1.3 Flashcards
When does market failure occur?
When the free market fails to allocate resources to the best interests of society. (inefficient allocation of scarce resources)
Economic and social welfare is not maximised.
What are the 3 types of market failure?
-Externalities
- under- provision of public goods
- information gaps
What is an externality?
The cost or benefit a third party receives from an economic transaction outside of the market mechanism.
Can be positive (external benefits)
or negative (external costs)
Why is it hard to determine the extent to which the market fails with externalities?
- hard to determine what the monetary value of the externality is.
- for example, hard to decide what the cost of pollution to society is.
What is a private cost?
costs to the economic agents involved directly in an economic transaction.
For example, the rent, cost of machinery and labour, paying for raw materials.
What is a social cost?
private cost plus external cost
Cost to society as a whole
What is a private benefit?
- consumers are concerned with the private benefit derived from consuming a good.

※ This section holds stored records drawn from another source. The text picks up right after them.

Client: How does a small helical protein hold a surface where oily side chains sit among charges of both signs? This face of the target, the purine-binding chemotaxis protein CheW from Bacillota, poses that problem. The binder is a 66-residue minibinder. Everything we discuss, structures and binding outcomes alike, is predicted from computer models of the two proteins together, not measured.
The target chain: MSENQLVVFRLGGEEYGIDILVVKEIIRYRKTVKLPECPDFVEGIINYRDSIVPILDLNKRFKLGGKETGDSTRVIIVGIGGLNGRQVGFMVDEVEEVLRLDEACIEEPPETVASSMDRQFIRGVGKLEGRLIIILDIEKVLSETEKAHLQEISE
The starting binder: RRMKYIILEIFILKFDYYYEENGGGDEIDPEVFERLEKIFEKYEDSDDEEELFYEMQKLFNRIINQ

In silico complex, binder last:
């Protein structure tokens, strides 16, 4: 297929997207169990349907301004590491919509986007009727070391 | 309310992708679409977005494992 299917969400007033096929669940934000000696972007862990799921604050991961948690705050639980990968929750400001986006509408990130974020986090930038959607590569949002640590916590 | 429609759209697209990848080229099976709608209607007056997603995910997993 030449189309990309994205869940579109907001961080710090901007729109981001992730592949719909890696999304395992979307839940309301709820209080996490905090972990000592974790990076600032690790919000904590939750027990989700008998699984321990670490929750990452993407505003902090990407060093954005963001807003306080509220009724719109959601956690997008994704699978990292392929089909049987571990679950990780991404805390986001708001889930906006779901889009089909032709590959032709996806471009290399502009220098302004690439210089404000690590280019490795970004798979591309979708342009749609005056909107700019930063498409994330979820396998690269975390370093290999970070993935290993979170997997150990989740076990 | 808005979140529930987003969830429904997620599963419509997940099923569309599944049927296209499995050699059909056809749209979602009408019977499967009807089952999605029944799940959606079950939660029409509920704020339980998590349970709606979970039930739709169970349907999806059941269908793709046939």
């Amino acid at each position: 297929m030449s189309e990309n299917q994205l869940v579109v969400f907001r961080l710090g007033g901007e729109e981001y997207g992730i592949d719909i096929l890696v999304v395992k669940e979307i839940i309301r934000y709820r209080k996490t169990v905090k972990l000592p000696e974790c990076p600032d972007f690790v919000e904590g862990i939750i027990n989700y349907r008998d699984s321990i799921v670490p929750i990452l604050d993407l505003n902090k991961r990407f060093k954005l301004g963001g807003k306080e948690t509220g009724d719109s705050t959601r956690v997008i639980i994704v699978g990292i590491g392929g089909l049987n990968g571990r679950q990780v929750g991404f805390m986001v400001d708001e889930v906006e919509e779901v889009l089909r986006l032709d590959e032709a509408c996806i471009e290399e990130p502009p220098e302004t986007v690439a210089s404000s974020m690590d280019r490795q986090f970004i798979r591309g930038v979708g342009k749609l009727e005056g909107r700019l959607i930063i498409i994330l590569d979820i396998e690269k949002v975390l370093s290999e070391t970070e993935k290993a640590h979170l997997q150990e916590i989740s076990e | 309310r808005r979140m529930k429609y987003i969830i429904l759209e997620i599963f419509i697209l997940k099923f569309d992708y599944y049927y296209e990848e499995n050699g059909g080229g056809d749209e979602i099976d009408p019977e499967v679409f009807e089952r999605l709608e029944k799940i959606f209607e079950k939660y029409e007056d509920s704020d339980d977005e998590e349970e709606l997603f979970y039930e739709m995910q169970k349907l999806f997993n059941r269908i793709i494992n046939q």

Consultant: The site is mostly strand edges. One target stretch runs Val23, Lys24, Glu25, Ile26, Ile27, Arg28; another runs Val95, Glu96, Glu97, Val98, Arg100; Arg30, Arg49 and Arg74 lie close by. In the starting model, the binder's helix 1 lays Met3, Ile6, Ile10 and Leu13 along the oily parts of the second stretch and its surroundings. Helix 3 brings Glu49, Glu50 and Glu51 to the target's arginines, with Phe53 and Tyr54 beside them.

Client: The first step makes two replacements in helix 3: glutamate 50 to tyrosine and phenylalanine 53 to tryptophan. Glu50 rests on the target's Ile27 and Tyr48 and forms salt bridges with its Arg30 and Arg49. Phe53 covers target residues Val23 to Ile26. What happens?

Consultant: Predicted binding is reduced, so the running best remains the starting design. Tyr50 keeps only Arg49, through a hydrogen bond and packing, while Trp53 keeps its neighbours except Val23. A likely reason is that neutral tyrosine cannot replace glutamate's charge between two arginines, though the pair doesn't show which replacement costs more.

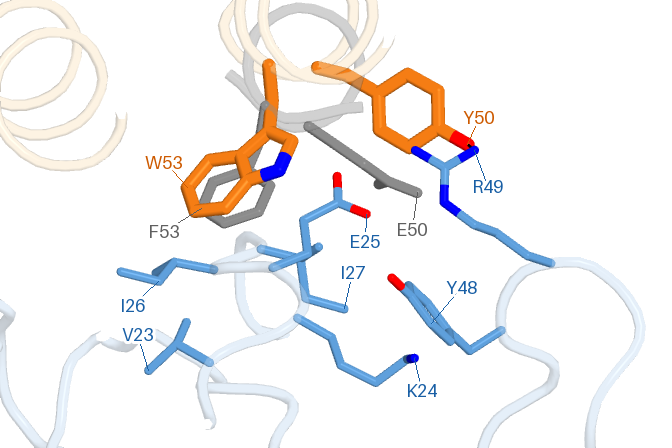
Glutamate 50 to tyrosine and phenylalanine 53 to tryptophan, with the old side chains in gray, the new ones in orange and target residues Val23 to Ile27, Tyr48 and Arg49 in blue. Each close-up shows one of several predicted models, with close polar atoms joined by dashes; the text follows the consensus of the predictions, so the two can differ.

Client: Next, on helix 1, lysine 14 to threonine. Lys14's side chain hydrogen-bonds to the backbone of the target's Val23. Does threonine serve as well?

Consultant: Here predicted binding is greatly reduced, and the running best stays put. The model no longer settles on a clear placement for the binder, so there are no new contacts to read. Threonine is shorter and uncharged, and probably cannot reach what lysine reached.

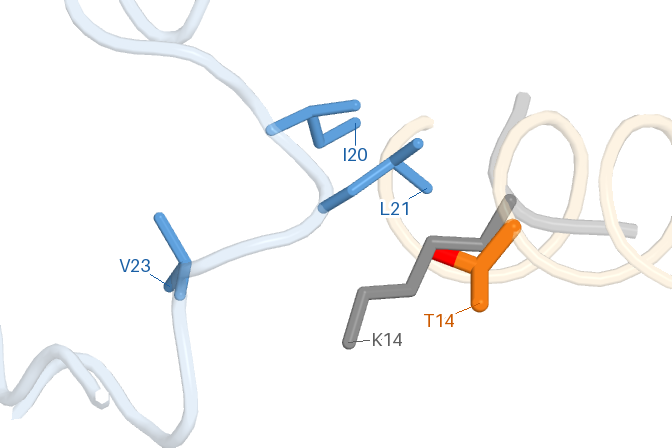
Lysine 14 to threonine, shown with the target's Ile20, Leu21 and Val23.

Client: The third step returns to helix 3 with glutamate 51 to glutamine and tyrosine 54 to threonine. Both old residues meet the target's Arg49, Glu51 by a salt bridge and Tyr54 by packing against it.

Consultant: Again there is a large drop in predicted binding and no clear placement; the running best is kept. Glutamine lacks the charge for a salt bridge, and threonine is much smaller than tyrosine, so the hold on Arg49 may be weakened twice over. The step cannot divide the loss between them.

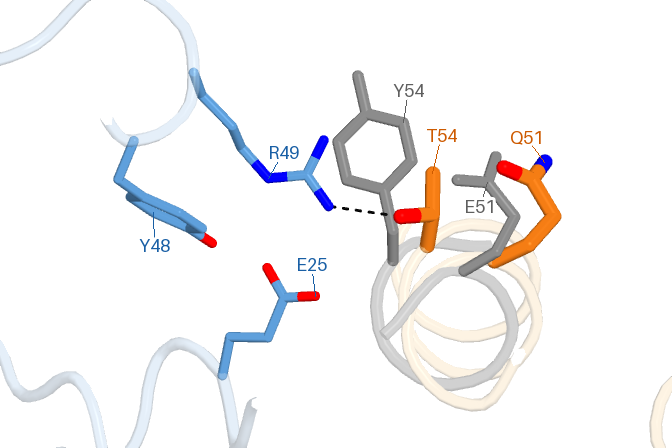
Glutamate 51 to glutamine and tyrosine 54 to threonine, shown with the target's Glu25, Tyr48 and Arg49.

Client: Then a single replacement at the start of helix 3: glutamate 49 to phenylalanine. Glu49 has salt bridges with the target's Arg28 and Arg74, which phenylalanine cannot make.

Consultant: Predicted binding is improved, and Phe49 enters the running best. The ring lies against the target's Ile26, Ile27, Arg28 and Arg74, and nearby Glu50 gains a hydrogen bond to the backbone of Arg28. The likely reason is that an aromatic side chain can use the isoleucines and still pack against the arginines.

The price the consumer is prepared to pay determines this.
- could also be a firms revenue from selling a good.
What is a social benefit?
private benefits plus external benefits.
What is the social optimum position?
MSC=MSB
Point of maximium welfare
Draw external costs of production diagram:
- The market equilibrium where supply = demand ignored these negative externalities and leads to over- provision and under-pricing.
- External costs shown by distance between MSC and MPC.
What is the area of deadweight welfare loss?
social costs> private benefits (triangle)
Draw external benefits of consumption diagram:
Example: decline of diseases due to vaccination programmes.
- Since consumers do not account for them, they are under consumed in the free market MSB>MPB. This leads to market failure.
What is the area of welfare gain?
social benefits> private costs
How can the government help negative externalities?
Indirect taxes
subsidies- encourage consumption of merit goods.
regulation
provide good directly
provide information
carbon allowances
How do indirect taxes help externalities?
- reduce the quantity of demerit goods consumed.
- increases the price of the good.
- if the tax is equal to the external cost of each unit, then supply becomes MSC rather than MPC.
- free market equilibrium becomes the socially optimum equilibrium.